» WHAT IS REQUIRED
The word "contacted" turns up on some lines of this data; say how many, and give no other text.

» SOURCE DATA
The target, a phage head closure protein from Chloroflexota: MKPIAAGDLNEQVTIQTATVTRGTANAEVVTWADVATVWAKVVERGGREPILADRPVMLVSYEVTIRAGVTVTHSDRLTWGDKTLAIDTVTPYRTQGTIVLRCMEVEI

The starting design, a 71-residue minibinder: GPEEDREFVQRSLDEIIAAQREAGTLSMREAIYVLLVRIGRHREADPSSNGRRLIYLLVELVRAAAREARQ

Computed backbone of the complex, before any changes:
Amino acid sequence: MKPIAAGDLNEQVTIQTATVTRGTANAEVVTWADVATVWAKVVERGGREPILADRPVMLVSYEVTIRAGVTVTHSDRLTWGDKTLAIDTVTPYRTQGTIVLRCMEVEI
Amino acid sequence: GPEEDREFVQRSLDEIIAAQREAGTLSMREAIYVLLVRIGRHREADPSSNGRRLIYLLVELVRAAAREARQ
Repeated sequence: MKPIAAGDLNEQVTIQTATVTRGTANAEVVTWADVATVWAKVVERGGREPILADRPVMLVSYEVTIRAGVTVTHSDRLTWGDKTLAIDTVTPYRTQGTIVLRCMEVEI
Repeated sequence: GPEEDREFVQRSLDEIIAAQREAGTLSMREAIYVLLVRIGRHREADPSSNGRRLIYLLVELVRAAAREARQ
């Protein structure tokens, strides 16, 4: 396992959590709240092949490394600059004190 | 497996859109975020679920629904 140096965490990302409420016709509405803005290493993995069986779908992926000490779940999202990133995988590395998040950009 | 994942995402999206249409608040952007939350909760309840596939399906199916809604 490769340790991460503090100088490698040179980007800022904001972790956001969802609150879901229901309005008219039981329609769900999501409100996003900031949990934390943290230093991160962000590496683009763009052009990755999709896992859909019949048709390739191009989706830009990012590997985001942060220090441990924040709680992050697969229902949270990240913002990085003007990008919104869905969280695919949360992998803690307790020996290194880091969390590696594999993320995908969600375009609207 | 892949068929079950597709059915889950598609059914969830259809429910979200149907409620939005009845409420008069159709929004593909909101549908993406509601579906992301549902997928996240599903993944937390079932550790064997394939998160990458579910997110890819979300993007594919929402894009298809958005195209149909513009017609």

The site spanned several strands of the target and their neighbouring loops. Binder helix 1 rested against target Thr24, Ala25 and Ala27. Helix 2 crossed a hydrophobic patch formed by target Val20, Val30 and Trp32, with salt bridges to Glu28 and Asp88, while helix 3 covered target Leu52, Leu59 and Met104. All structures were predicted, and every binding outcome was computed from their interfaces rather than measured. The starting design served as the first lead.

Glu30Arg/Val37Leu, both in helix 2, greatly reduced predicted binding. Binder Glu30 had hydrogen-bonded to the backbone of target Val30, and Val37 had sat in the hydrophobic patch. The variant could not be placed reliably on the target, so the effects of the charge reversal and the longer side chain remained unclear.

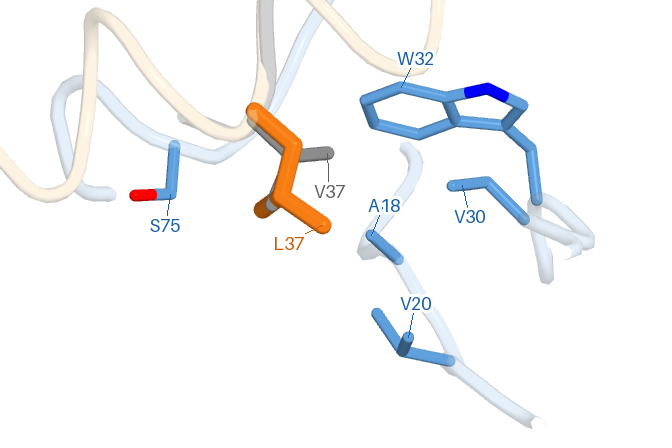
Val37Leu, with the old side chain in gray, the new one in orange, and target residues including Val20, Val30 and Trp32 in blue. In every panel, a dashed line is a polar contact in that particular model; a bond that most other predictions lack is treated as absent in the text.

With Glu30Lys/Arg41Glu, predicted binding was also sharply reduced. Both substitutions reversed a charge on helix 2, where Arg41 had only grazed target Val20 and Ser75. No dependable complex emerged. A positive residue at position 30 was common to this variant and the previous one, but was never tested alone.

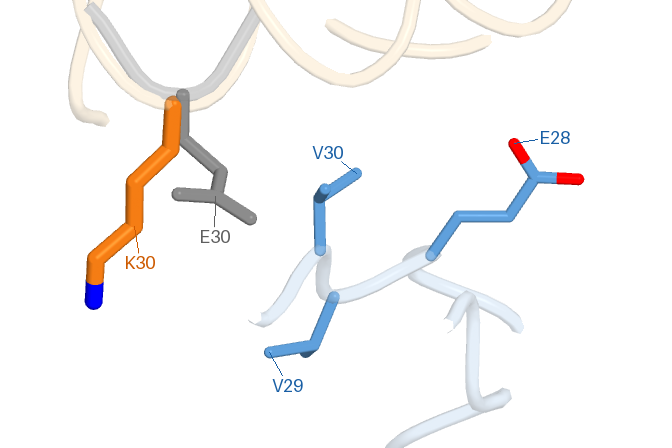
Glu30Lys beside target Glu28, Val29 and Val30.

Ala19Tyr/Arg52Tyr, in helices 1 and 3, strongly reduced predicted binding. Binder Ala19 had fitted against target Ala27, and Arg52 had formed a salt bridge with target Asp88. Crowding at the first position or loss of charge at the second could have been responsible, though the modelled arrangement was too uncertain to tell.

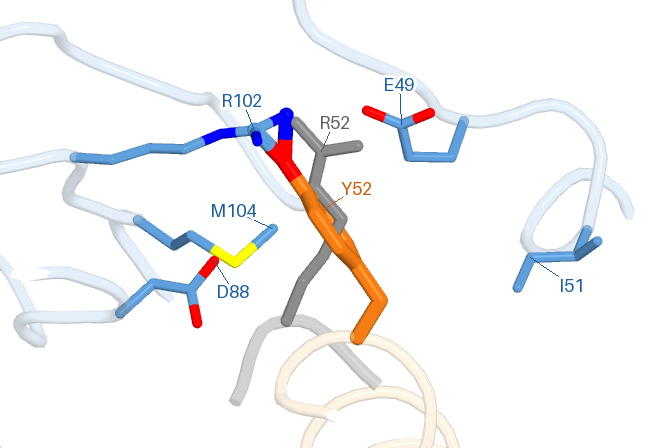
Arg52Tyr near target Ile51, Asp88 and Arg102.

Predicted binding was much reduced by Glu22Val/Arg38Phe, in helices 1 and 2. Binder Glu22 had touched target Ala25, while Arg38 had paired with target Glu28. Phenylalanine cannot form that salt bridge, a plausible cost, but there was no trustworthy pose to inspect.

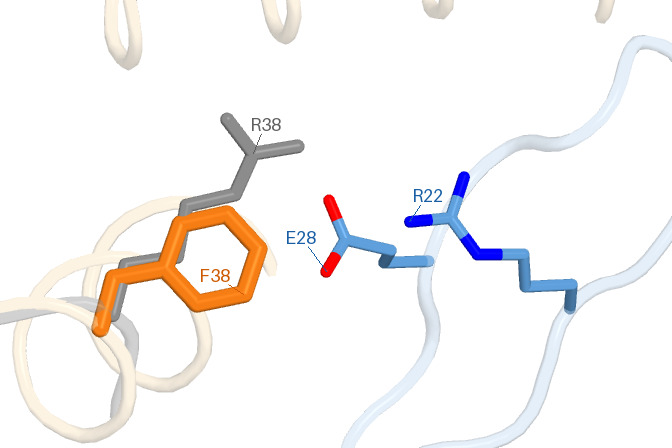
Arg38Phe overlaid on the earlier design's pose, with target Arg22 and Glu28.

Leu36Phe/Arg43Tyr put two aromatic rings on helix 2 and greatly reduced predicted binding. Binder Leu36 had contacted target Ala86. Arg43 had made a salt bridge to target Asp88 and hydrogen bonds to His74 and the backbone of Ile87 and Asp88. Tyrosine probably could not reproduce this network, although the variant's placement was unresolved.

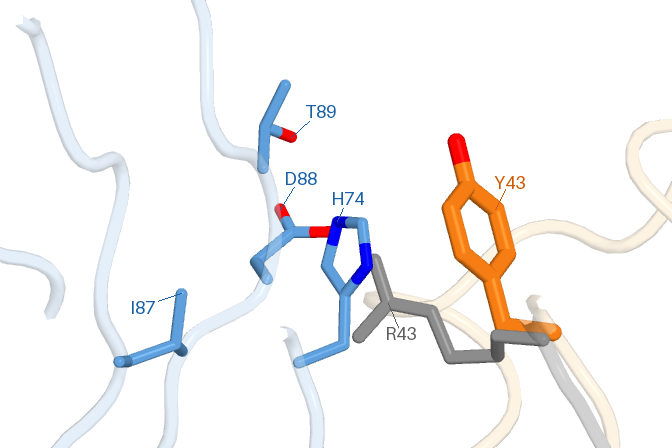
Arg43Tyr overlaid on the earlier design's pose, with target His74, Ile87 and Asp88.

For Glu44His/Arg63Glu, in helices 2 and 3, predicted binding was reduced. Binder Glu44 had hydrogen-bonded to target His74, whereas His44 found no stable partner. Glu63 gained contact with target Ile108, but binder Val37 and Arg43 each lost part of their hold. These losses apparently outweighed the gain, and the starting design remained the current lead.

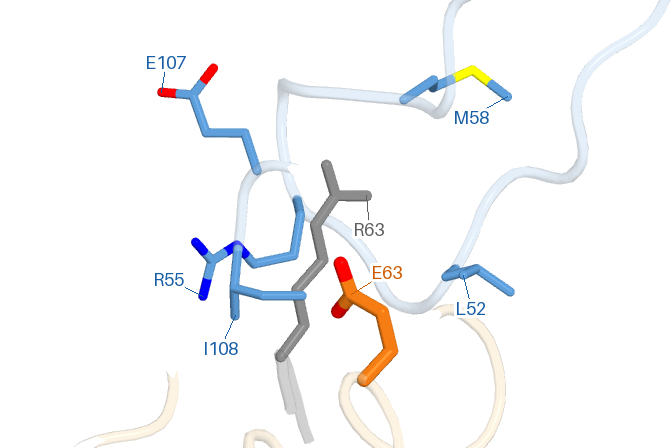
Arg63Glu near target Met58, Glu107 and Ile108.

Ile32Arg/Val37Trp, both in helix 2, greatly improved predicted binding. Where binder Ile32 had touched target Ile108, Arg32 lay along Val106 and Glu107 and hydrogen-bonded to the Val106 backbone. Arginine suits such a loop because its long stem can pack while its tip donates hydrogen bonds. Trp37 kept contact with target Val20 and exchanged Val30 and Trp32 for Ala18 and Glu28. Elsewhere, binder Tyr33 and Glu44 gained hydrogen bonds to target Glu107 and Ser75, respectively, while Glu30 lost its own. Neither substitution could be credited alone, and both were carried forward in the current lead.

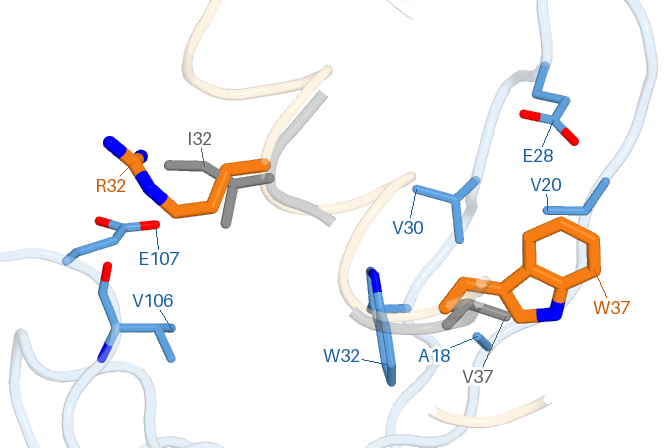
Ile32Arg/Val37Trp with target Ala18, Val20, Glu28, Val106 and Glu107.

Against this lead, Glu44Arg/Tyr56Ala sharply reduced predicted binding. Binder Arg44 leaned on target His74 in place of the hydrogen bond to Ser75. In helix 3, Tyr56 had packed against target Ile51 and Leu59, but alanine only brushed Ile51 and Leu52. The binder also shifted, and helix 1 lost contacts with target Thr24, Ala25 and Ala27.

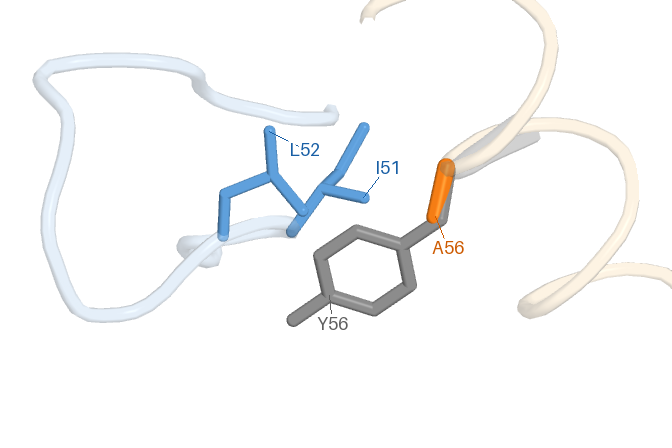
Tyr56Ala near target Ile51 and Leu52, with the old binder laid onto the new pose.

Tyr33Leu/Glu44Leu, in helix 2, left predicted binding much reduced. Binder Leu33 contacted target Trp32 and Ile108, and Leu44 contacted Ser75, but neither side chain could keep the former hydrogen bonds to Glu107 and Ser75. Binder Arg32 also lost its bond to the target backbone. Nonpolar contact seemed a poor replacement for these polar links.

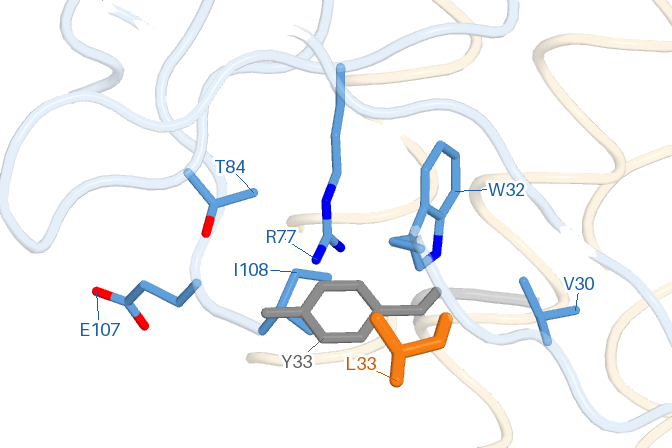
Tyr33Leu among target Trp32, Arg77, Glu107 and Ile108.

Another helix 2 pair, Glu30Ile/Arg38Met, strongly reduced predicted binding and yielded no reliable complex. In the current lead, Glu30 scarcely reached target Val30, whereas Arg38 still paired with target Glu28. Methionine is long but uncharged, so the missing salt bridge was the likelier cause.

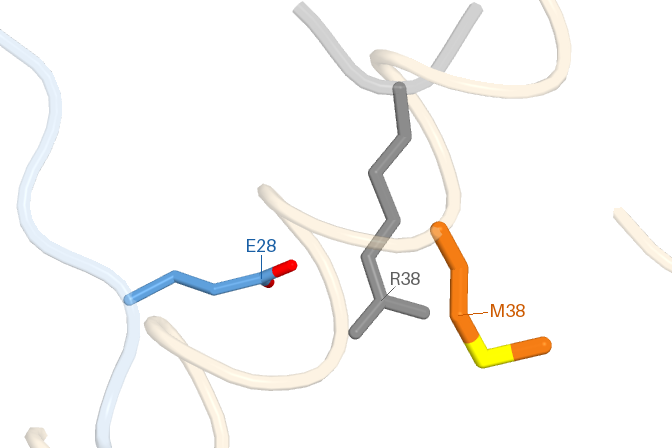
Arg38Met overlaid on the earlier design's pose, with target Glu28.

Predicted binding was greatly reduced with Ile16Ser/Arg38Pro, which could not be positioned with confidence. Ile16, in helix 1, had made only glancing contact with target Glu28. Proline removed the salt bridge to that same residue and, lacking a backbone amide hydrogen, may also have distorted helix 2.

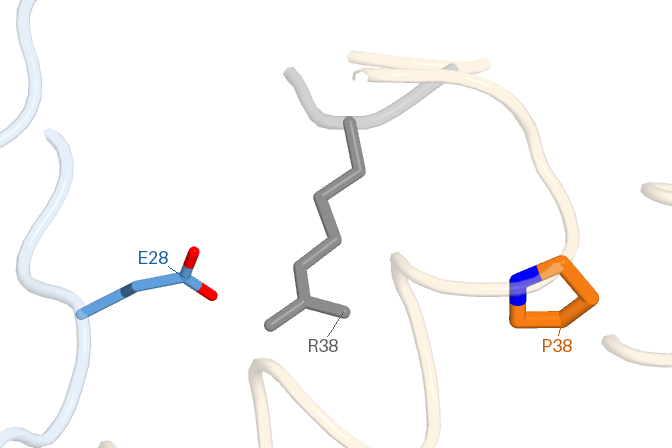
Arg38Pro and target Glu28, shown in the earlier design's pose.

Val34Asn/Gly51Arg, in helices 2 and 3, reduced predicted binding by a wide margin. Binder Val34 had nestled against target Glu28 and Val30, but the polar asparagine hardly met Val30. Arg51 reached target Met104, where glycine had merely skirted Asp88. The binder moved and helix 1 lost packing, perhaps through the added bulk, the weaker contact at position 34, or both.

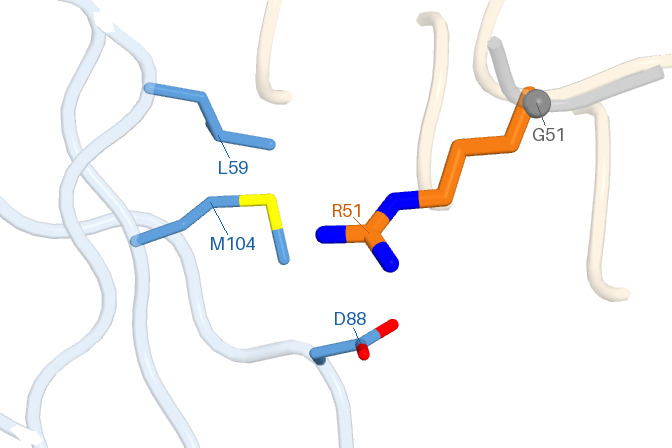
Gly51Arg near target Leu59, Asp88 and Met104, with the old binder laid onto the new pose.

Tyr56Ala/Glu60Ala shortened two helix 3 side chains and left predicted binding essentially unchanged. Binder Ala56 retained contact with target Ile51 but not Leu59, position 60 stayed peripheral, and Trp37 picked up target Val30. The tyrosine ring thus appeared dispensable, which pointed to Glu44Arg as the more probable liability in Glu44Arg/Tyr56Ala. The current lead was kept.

» TASK RESPONSE
2